Des chercheurs et des pêcheurs bretons et charentais tentent de mettre au point une nouvelle méthode pour épargner la vie de milliers de cétacés.
Les deux derniers hivers ont été meurtriers pour les dauphins, particulièrement dans le Finistère et en Vendée.De janvier à avril 2018, "près de 700 échouages de petits cétacés, dauphins communs, ont été recensés par le Réseau national des échouages" sur les côtes atlantiques, estime Olivier Canneyt, biologiste à l'observatoire Pélagis de La Rochelle, qui travaille à la conservation des mammifères et oiseaux marins.
Parmi les phénomènes avancés pour expliquer ces échouages, figure la capture accidentelle.
Capture accidentelle dans 7 cas sur 10
"Dans l'état actuel des examens, on recense au moins 90% de dauphins communs, dont 70% à 80% d'entre-eux montrent des lésions compatibles avec une mort par capture accidentelle dans un engin de pêche", souligne encore Olivier Canneyt.
En 2017 déjà, 893 échouages de dauphins avaient été recensés. Et après autopsie 70% d'entre-eux présentaient des signes de capture accidentelle: marque de mailles de filets sur le corps, rostre (museau) cassé, nageoire amputée ou asphyxie.
Mortalité triplée en 10 ans
Un bilan trois fois supérieur aux captures accidentelles répertoriées au cours des dix années précédentes et d'autant plus préoccupant que toutes les carcasses ne sont pas ramenées sur la côte.
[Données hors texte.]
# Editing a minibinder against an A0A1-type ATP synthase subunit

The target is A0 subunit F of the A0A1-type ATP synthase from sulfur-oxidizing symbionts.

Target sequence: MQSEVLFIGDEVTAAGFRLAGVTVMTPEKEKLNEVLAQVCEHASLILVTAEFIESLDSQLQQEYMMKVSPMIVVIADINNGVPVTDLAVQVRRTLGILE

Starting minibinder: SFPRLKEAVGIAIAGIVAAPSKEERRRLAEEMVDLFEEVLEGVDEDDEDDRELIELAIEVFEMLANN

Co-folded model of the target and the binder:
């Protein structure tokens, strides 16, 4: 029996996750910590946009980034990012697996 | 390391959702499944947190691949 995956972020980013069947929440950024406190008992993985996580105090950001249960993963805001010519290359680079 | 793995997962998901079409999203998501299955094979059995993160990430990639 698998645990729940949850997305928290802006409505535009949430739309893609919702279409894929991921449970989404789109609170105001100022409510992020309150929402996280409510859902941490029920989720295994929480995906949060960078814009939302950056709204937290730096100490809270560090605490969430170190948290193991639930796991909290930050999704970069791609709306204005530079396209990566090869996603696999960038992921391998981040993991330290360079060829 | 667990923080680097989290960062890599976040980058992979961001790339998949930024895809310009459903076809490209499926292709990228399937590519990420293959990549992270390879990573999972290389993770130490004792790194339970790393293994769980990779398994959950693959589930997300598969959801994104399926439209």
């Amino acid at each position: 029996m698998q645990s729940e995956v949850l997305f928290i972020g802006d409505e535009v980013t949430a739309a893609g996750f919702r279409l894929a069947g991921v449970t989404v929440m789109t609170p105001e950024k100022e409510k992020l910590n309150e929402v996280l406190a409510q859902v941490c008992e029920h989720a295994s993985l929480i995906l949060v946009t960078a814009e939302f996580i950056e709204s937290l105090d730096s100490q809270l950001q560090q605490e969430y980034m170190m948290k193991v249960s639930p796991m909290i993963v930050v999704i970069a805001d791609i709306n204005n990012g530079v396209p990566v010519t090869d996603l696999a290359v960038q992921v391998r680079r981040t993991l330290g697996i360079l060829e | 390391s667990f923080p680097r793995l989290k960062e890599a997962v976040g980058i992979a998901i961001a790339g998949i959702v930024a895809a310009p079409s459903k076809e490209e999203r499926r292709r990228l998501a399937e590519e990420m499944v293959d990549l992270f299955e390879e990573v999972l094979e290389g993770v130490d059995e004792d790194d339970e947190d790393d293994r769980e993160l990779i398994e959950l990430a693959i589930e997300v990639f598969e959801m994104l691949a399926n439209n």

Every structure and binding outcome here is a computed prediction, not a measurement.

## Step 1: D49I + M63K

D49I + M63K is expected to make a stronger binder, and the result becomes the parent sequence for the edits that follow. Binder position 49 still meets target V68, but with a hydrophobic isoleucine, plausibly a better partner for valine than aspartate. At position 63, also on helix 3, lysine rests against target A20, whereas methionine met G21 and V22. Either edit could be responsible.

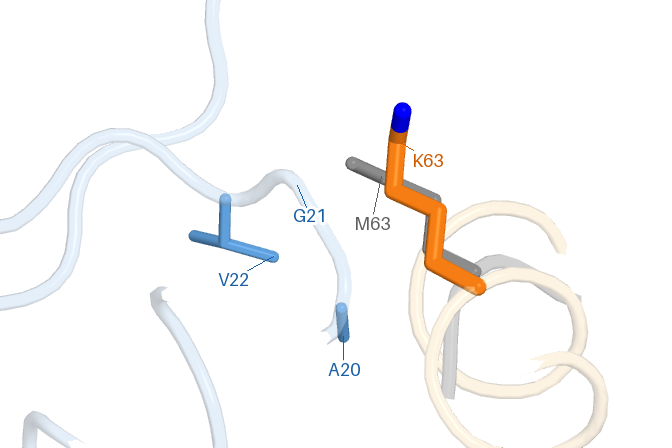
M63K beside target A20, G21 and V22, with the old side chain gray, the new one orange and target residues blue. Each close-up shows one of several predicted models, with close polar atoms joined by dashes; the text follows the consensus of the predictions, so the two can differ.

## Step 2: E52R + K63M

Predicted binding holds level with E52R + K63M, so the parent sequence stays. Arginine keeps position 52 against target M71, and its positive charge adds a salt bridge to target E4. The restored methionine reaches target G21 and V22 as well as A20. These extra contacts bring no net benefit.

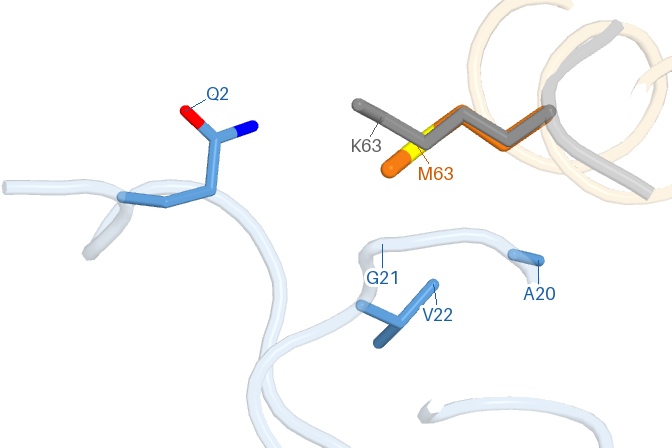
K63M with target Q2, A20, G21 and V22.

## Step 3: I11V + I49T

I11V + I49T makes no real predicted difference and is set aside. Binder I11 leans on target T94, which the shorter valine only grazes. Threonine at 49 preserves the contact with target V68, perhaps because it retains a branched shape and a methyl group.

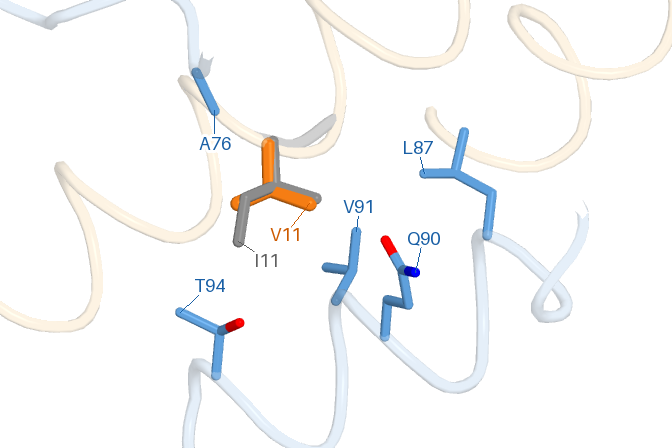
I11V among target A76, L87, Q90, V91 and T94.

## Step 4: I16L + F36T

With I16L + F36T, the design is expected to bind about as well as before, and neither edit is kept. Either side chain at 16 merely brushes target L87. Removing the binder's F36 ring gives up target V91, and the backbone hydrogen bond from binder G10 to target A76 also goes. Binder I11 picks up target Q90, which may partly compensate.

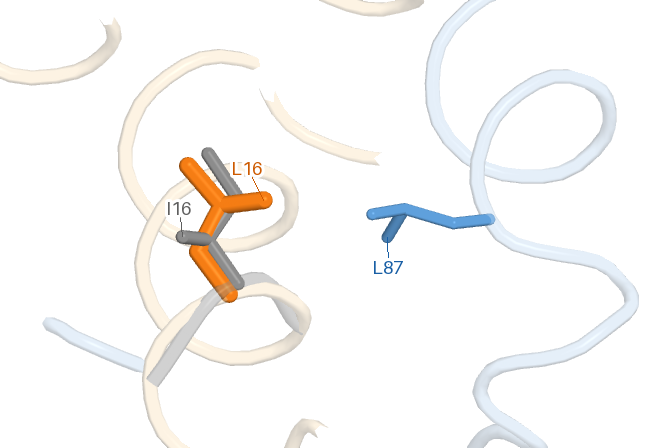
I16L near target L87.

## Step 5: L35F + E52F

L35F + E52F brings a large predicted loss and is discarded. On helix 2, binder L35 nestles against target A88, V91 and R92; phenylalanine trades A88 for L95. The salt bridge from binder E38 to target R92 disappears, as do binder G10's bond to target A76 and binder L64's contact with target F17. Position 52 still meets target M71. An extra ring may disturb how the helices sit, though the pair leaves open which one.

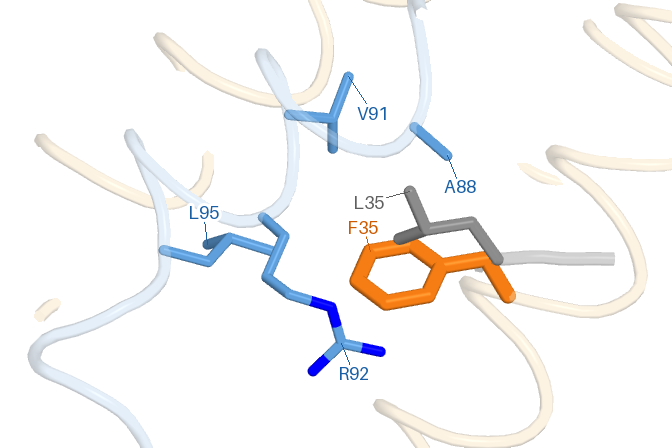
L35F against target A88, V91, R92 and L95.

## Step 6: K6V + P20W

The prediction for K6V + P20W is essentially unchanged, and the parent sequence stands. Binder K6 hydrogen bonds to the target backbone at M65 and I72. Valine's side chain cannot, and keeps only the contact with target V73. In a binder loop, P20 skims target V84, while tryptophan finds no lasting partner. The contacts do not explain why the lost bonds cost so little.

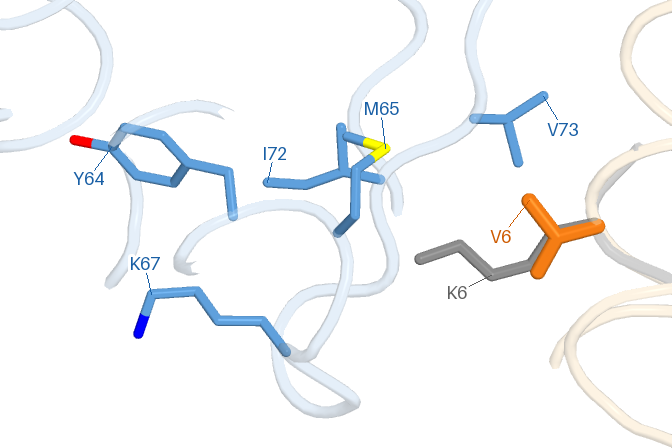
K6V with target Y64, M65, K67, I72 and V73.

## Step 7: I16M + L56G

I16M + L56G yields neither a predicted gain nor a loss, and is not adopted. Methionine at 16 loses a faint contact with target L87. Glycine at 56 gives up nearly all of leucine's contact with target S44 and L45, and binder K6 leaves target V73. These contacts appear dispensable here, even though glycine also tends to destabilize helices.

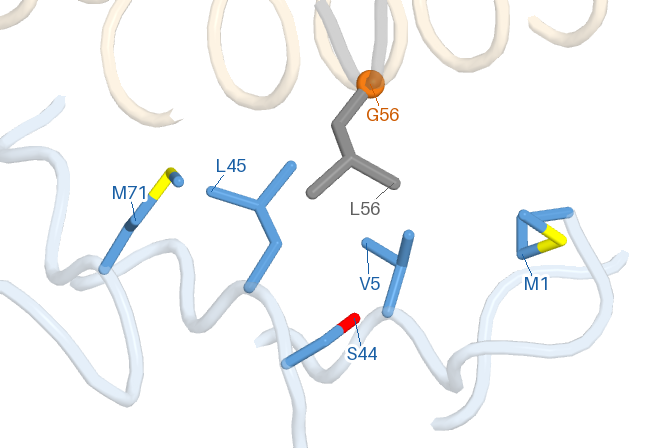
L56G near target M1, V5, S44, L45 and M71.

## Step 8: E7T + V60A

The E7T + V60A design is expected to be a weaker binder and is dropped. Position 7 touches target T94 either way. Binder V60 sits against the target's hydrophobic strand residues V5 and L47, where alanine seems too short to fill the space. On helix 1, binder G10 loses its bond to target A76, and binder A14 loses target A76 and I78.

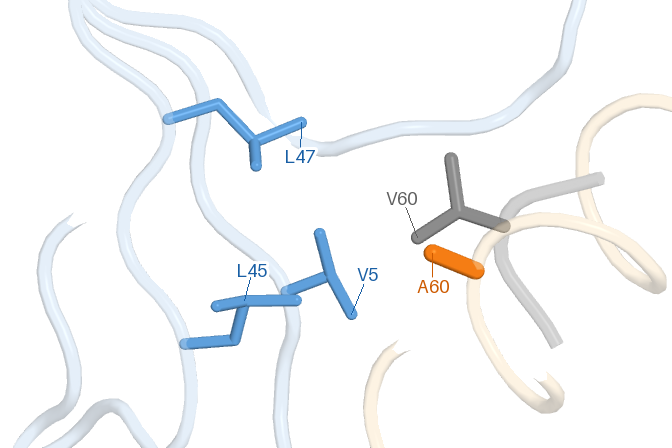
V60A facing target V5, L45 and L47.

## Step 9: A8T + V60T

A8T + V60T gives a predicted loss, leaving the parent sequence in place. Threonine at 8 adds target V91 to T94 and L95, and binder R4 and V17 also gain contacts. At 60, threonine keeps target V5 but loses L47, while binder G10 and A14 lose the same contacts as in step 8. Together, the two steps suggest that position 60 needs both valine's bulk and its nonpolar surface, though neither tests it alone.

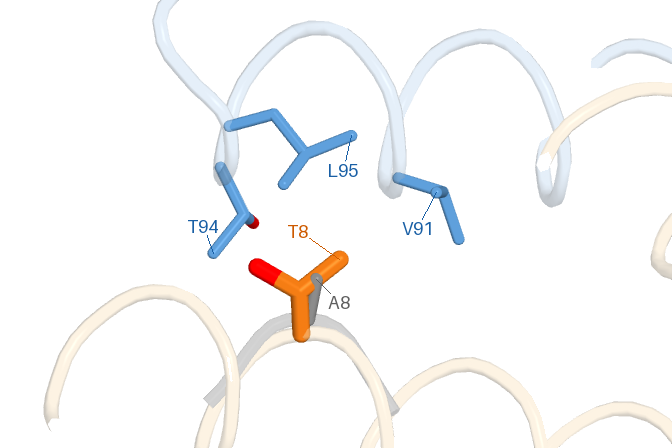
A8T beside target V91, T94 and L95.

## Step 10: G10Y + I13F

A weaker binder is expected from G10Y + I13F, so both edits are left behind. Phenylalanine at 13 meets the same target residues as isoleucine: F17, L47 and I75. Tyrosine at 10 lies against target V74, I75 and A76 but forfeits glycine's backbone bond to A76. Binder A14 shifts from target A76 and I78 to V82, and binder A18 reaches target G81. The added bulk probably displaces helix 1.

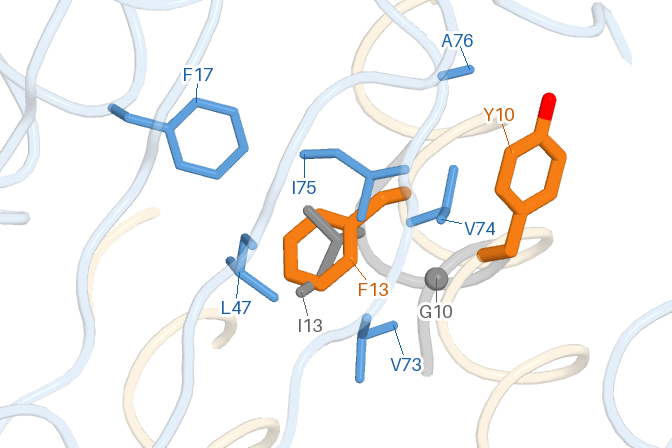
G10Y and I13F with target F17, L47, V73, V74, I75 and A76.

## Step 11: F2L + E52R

En prenant en compte les courants et d'autres facteurs, "en 2017, nous avions estimé que 3.500 dauphisn communs étaient morts dans des filets", rappelle Hélène Peltier, également chercheuse au laboratoire Pelagis (CNRS/Université de La Rochelle). "Pour l'hiver 2018, on ne sait pas encore précisément, mais j'ai peur que ce soit plus ou moins le même ordre de grandeur".
Des pêcheurs agissent
Face à ce désastre, l'organisation professionnelle Les Pêcheurs de Bretagne, basée à Quimper, Pélagis et l'institut scientifique Ifremer à Brest se sont associés pour tenter de trouver des solutions.
Déjà, entre 2004 et 2009, ils avaient porté plusieurs projets de répulsifs acoustiques, des "pingers" avec des résultats encourageants. "Ces projets scientifiques ont abouti au développement par l'Ifremer d'un répulsif acoustique (...) qui semble être efficace pour réduire les captures accidentelles de dauphins. Pourtant, ce dispositif n'a pas été commercialisé suite à ce programme faute de partenaires industriels et ce pinger n'est pas disponible pour les pêcheurs", regrettent Les Pêcheurs de Bretagne.
Les pics d'échouages observés ces derniers hivers ont relancé les initiatives. Les Pêcheurs de Bretagne ont notamment testé un pinger déjà existant et qui montrait des résultats positifs "mais dont les effets restaient à valider" par des scientifiques. Ainsi, entre février et mai 2018, plusieurs navires (fileyeurs et chalutiers pélagiques) ont réalisé 200 passages avec et sans pinger. Le pinger ressemble à un boîtier cylindrique rouge. Il émet des ondes destinées à éloigner les cétacés des bateaux de pêche.
200 tests validés scientifiquement
"Les navires étaient accompagnés d'un observateur scientifique qui [tournait] sur les différents navires", explique encore l'association quimpéroise.
Dans le même temps, les pêcheurs ont effectué "des opérations de marquage afin d'améliorer la connaissance scientifique".
"On a mis trois pingers, on n'a pas pris un seul dauphin"
"On a mis trois pingers, on n'a pas pris un seul dauphin", raconte à l'AFP Eric Morice, patron de l'un de ces navires, le "Zéphyr". "En les disposant de façon à bloquer la gueule du chalut, ça a marché. Et on n'a pas eu moins de merlus", assure-t-il.
Données à consolider
Les données sont en cours d'analyse mais "on observerait une réduction significative des prises de cétacés", confirme de son côté Thomas Rimaud, chargé de mission de l'organisation professionnelle.
Un système d'émission des ondes plus doux pour les dauphins
Reste à savoir si les ondes émises sont inoffensives pour les dauphins qui disposent de leur propre système d'émission-réception. Un risque que n'écartent pas les pêcheurs. Aussi, les trois partenaires (Les Pêcheurs de Bretagne, l'Ifremer et Pélagis) travaillent au développement d'"un nouveau dispositif acoustique plus adapté et plus performant mais aussi plus respectueux des mammifères marins."